As it happened there was good news this time – markedly good news too. The exchange rate went steadily in the favour of the dollar; it pushed through to 91.200 on the 6th, and although it dropped back down to 89.971 briefly on the 12th it bounced back to 91.702 the next day.
From there it climbed steadily to reach a high point of 98.051 on the 26th, before dipping back to finish on 97.461 for the month. So clearly the US dollar really had an excellent result here, and it gained a total of 7.746 against the beleaguered yen.
So at least in this respect it was indeed a good month.
Meanwhile, over in Europe…
So let’s move across to Europe now and see what happened there during February.
The Euro always has something of an interesting time against the British pound, and last time we saw that the pound was pegged at 1.1137 against the Euro. What would happen this time?
It dropped back to 1.1069 on the 2nd of the month, but then it climbed steadily up to 1.1486 on the 6th.
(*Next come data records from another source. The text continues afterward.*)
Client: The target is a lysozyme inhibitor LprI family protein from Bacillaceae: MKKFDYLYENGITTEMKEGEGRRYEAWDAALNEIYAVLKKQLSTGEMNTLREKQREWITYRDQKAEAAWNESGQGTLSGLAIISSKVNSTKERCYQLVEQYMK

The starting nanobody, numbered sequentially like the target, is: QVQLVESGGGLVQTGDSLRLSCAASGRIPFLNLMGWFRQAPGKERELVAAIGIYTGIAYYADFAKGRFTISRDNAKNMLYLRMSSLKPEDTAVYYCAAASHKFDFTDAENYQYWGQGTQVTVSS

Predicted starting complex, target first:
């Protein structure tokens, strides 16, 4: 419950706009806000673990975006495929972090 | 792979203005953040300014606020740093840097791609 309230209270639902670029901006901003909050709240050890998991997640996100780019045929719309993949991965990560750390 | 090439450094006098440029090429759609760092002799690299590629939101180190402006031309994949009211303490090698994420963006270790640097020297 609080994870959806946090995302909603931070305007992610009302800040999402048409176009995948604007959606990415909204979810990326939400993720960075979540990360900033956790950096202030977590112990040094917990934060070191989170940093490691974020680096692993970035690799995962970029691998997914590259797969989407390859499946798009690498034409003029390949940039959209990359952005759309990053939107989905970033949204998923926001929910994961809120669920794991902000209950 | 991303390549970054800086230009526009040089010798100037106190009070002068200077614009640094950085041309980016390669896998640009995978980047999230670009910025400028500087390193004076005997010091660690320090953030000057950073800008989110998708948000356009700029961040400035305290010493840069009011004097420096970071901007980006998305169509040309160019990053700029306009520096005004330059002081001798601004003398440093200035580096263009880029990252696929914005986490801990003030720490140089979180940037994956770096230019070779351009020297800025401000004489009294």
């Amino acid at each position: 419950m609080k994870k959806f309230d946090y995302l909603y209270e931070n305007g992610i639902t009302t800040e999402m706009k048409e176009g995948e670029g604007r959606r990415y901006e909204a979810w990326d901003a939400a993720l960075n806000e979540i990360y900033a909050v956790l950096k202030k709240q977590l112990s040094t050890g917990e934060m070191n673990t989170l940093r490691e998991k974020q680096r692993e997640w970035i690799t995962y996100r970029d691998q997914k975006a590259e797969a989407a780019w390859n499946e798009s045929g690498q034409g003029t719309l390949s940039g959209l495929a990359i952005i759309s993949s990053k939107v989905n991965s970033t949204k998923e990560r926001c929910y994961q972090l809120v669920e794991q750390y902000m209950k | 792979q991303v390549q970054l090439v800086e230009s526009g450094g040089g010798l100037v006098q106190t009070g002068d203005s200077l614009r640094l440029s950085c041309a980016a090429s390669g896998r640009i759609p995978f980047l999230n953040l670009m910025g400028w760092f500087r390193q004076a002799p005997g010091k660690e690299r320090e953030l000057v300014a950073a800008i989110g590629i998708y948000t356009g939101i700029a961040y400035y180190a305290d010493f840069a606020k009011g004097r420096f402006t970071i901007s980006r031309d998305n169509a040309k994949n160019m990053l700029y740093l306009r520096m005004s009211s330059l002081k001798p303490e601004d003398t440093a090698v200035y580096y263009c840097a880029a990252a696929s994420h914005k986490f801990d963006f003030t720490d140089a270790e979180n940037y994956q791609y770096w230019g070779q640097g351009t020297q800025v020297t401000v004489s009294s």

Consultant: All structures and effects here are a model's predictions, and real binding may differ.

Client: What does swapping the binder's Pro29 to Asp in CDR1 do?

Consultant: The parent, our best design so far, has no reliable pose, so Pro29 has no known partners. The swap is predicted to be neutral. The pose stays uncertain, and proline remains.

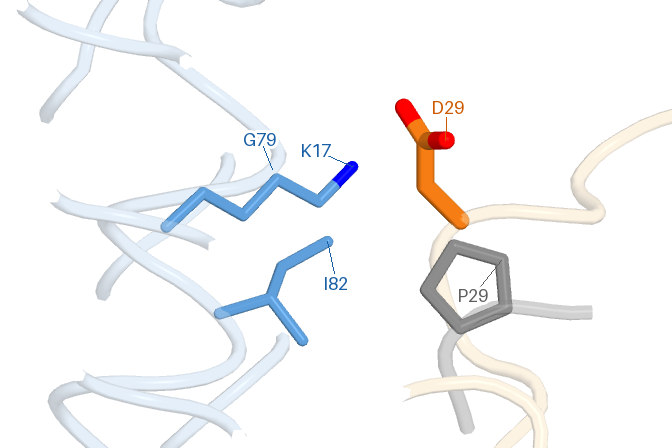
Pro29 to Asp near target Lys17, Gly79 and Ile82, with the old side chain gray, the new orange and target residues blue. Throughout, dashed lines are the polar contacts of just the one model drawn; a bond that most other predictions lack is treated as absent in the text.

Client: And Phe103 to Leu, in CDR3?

If we thought that was worth celebrating we didn’t have much time for it to sink in before it dipped back down to 1.1074 on the 12th.
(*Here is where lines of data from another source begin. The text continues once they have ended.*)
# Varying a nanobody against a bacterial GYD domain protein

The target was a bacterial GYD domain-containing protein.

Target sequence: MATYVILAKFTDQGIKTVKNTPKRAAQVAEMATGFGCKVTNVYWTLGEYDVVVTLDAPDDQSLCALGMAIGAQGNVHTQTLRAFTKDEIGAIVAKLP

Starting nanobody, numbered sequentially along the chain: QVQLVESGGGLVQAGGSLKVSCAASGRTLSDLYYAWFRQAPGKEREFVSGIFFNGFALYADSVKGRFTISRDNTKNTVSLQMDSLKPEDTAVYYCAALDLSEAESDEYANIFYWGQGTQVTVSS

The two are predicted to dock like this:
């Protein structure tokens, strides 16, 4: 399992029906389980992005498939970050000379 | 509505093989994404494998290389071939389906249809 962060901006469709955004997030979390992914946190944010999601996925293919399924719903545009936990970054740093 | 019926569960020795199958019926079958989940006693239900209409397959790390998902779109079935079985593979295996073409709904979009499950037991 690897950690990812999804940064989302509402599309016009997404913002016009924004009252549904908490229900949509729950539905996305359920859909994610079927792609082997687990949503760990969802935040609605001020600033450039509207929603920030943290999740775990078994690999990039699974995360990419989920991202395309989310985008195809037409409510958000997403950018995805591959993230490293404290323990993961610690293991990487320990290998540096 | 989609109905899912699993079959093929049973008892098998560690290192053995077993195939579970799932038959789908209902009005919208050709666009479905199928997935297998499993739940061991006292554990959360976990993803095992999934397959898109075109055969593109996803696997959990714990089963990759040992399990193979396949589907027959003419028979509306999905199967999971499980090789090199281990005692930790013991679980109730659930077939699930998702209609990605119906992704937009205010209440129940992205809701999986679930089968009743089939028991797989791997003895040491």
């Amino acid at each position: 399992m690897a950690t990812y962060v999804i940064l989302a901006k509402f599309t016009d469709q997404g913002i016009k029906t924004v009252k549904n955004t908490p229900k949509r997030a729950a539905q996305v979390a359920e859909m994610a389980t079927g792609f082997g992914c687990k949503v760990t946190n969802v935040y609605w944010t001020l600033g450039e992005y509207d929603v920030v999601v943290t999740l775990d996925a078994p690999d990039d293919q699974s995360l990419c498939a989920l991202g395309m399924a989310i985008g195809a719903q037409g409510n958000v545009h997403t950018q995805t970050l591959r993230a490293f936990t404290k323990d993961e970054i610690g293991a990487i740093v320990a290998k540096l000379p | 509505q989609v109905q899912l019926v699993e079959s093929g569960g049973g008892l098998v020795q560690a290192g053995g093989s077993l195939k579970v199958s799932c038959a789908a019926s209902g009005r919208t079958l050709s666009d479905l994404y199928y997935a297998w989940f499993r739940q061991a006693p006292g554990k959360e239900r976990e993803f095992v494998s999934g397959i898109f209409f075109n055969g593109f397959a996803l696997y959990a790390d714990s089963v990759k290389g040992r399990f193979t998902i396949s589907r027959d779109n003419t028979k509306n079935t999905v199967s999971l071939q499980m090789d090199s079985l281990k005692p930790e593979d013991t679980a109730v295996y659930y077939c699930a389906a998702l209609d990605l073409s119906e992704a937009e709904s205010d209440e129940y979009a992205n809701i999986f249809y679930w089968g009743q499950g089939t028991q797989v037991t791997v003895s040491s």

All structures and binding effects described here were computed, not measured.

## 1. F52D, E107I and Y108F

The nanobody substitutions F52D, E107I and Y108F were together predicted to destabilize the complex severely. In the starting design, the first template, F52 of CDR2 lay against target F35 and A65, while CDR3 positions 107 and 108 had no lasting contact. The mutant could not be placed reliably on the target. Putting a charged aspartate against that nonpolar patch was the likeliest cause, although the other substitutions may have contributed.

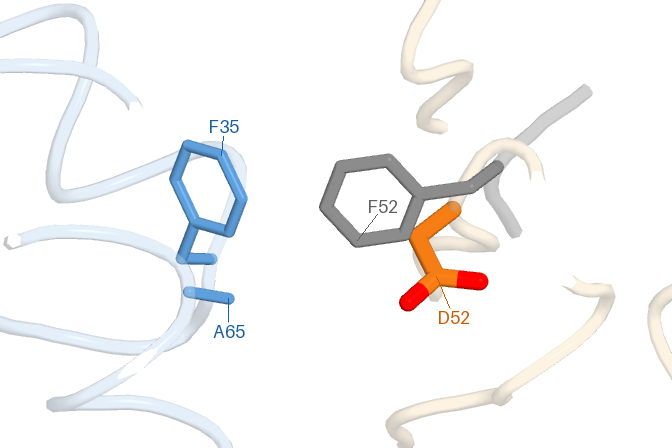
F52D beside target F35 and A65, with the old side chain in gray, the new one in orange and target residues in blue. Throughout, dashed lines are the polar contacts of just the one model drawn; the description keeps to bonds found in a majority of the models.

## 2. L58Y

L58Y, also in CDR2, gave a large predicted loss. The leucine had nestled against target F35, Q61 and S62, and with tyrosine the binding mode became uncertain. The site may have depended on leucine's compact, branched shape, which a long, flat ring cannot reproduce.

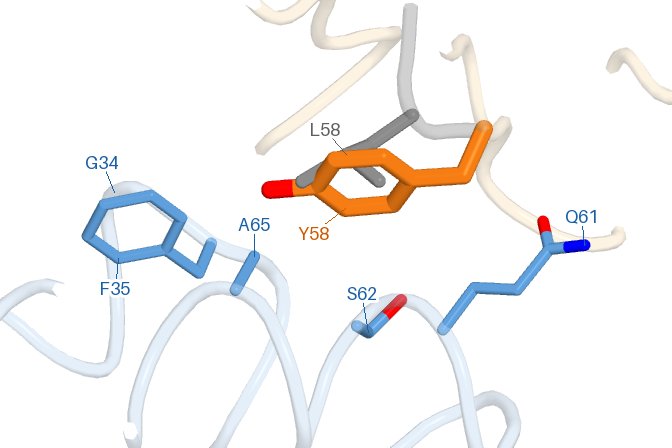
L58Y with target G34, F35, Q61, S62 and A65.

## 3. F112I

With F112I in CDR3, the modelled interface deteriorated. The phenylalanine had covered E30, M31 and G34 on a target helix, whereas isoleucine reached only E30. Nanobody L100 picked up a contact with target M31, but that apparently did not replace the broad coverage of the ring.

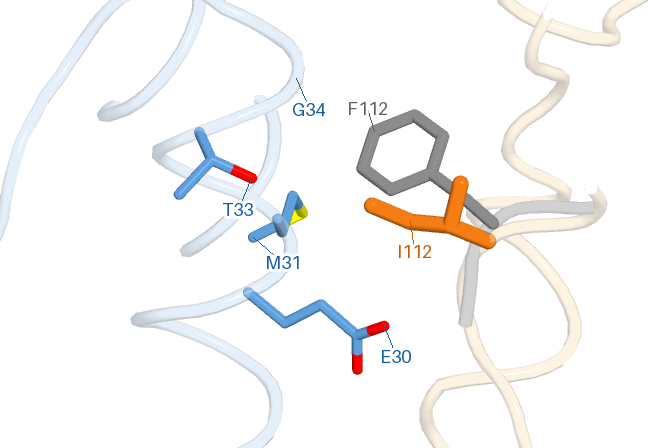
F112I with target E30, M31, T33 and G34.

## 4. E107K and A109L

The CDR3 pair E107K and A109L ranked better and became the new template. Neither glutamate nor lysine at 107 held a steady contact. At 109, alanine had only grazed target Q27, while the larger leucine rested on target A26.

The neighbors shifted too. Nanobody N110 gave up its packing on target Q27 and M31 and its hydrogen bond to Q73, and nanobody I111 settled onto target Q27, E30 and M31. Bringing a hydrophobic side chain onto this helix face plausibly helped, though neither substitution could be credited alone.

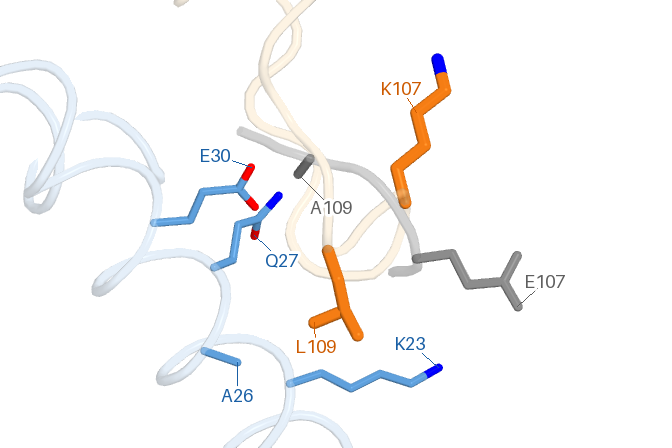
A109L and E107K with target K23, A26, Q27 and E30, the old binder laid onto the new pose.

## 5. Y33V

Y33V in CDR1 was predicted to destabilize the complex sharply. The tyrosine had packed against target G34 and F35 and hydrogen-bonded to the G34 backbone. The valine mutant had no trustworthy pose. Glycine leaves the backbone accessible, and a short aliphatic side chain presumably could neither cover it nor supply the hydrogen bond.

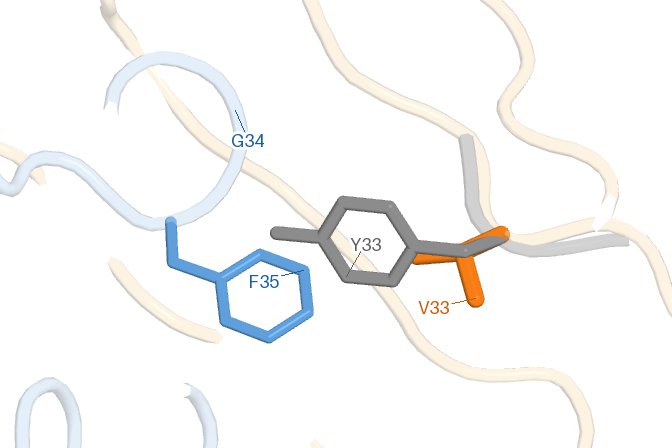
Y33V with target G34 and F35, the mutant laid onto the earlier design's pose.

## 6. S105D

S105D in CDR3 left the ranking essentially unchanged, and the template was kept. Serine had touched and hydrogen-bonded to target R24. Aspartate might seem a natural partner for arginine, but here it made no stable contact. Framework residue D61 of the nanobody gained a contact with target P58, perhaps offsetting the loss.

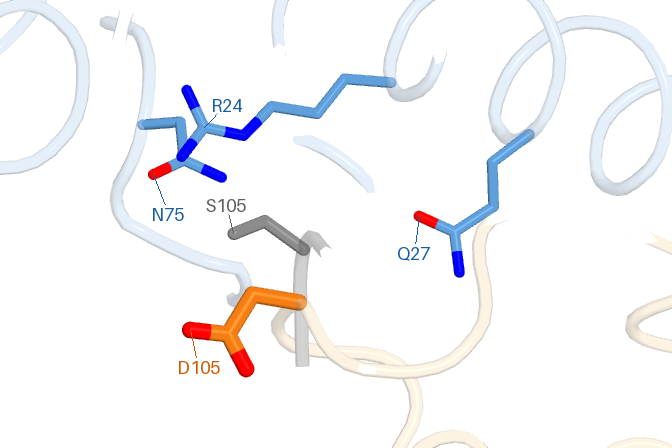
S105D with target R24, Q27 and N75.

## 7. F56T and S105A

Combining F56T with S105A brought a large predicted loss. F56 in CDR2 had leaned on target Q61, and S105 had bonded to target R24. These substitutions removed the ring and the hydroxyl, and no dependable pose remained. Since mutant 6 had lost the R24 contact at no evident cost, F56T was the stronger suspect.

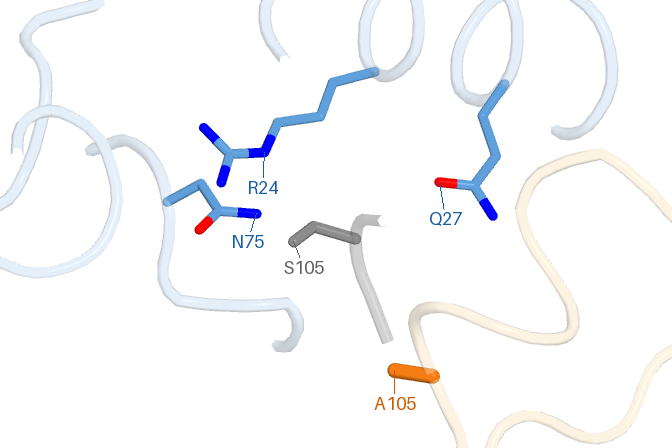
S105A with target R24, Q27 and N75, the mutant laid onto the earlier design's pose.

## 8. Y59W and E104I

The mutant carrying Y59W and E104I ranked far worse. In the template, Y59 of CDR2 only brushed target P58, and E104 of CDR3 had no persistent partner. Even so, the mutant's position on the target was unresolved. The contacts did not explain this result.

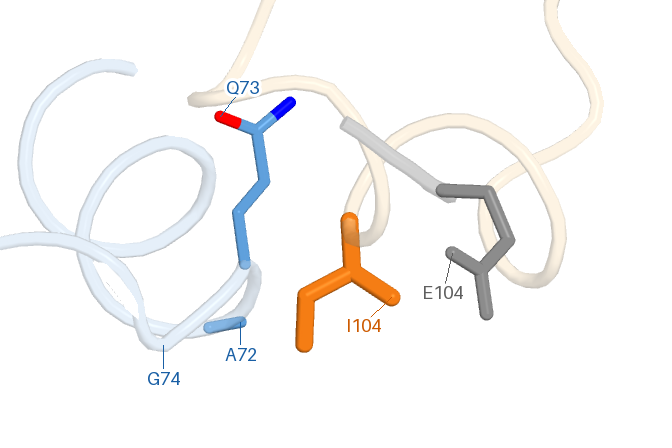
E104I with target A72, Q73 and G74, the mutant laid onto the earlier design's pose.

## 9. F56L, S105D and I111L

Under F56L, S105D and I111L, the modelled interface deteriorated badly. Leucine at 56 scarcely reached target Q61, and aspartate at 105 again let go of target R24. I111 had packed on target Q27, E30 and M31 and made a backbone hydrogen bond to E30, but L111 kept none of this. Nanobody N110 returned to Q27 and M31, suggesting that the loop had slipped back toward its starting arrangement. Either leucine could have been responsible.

It did manage to creep back up to 1.1310 by the weekend, but no sooner had the following week got underway than we were back down to 1.1179 again. On the 23rd the pound had managed to push back up to 1.1389, but unfortunately it didn’t manage to hang on to that position. By the time the month came to a close the pound was claiming 1.1196 Euros. That meant the pound had gained a meagre 0.0059 over the course of the month as a whole. Better than nothing, but not as good as the Brits had hoped.
Elsewhere last month…
As we know, there is plenty of activity elsewhere in the markets too. The Australian dollar had an up and down time against the New Zealand dollar. It started on 1.2561, before heading up to 1.2719 on the 6th. It dipped down to a low of 1.2461 the following week, before finishing that same week on 1.2536.
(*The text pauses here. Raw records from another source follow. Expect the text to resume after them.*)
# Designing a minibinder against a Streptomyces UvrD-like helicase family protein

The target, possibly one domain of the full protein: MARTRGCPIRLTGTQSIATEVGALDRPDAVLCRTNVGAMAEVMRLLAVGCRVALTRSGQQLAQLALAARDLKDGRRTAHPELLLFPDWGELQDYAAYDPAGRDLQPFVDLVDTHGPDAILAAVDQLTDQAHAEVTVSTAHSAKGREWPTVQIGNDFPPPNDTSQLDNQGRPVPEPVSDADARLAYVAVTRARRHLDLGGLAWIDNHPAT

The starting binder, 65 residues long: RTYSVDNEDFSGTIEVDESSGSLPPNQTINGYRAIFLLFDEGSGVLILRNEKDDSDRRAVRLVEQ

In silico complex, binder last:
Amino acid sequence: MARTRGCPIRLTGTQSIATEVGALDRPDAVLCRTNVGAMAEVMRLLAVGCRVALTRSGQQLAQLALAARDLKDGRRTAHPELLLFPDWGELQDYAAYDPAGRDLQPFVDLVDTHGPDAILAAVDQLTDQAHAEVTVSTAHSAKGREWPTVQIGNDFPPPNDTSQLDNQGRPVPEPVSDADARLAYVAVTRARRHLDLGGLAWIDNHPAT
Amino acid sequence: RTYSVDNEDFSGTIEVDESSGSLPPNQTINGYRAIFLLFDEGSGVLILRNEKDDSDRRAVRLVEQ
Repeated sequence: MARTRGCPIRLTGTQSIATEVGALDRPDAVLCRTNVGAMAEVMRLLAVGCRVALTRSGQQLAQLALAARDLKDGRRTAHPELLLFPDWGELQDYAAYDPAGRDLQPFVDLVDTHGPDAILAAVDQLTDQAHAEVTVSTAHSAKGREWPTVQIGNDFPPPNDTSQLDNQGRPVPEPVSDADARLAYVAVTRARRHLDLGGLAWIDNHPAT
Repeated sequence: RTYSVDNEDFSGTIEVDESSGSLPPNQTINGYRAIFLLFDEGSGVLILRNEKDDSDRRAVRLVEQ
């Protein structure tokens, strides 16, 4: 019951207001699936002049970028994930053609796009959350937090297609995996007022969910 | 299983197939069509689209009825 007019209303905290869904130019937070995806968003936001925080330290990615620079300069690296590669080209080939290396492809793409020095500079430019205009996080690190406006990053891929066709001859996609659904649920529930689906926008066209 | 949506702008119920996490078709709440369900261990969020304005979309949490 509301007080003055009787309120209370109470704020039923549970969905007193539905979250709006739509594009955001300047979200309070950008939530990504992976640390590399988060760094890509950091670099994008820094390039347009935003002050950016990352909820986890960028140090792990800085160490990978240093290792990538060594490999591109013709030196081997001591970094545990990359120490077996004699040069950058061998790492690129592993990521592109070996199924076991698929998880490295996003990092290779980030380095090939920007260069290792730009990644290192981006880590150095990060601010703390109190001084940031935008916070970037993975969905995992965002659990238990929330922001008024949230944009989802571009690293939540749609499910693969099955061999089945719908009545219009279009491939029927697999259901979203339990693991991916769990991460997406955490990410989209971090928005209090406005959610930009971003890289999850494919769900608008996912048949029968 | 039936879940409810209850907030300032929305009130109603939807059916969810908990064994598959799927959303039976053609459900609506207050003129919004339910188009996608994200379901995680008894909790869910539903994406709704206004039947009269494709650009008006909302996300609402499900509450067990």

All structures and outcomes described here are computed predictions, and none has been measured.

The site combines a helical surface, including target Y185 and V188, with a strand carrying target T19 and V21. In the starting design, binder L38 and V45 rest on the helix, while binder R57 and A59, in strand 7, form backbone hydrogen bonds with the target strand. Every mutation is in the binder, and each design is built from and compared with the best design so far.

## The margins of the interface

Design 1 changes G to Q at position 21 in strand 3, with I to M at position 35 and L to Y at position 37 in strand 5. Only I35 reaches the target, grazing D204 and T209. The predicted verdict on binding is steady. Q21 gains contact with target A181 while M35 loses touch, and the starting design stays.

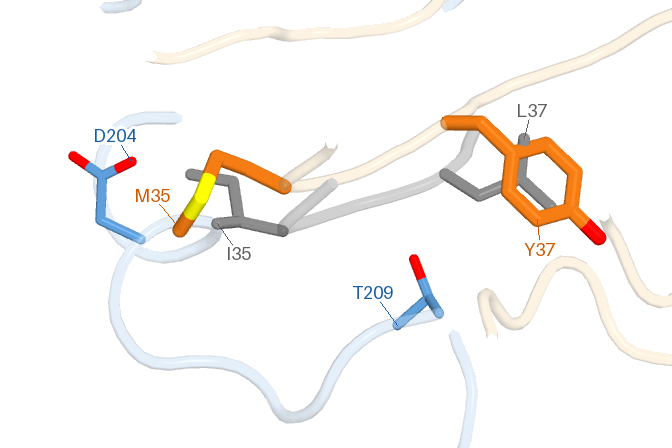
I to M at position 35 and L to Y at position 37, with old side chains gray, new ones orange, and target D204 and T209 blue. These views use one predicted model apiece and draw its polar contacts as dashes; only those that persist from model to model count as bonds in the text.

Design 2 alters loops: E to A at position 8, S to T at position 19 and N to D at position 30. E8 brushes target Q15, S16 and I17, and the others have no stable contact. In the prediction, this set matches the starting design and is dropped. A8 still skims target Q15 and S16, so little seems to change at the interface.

And it seemed as though the New Zealand dollar never really got much of a look in at all. The Aussie dollar finished on 1.2706 for the month, gaining just under a cent and a half over the month as a whole.
Elsewhere the Japanese yen went up against the Euro, and saw a steady drop as the month wore on. From a standing start of 0.00869, the yen went up and down before reaching 0.00838 on the 9th. Three days later a figure of 0.00866 looked a little better, but it wasn’t long before we were back down to lower levels.
And by the 26th of February the exchange rate had dropped to 0.00797 – and even though it crept back up to 0.00811 to finish off the month, it wasn’t a good result for the yen.
We always get mixed results when we take such a global view of the currency markets. That is the very nature of the beast of course, but in these uncertain times it is fascinating to see what happens and when.
One announcement from the leader of a country can send their currency into turmoil. We’ve seen it before and we will no doubt see it again too. It is a very finely balanced act at the moment, and some currencies seem to be weathering the storm rather better than others.
It is quite something that the US dollar is doing as well as it is, because the country is not escaping from the worst of the recession. It is a testament to the currency itself that it is bearing up under the strain of what is going on.
So of course we will be back as usual next month to reveal what has happened in the intervening time. As we press ahead into these uncertain and murky waters, we can expect many more ups and downs to come. Which currencies will bear the brunt of the hard times, and which ones will bear up more readily we wonder?
The US dollar seems to be holding up well now, but will it continue in that vein? With a recession that could continue to be felt for years rather than months, we clearly have a long way to go yet before we know the answer to that question.
Until then, all we can do is brace ourselves to find out the next moves. We’ll see you next month.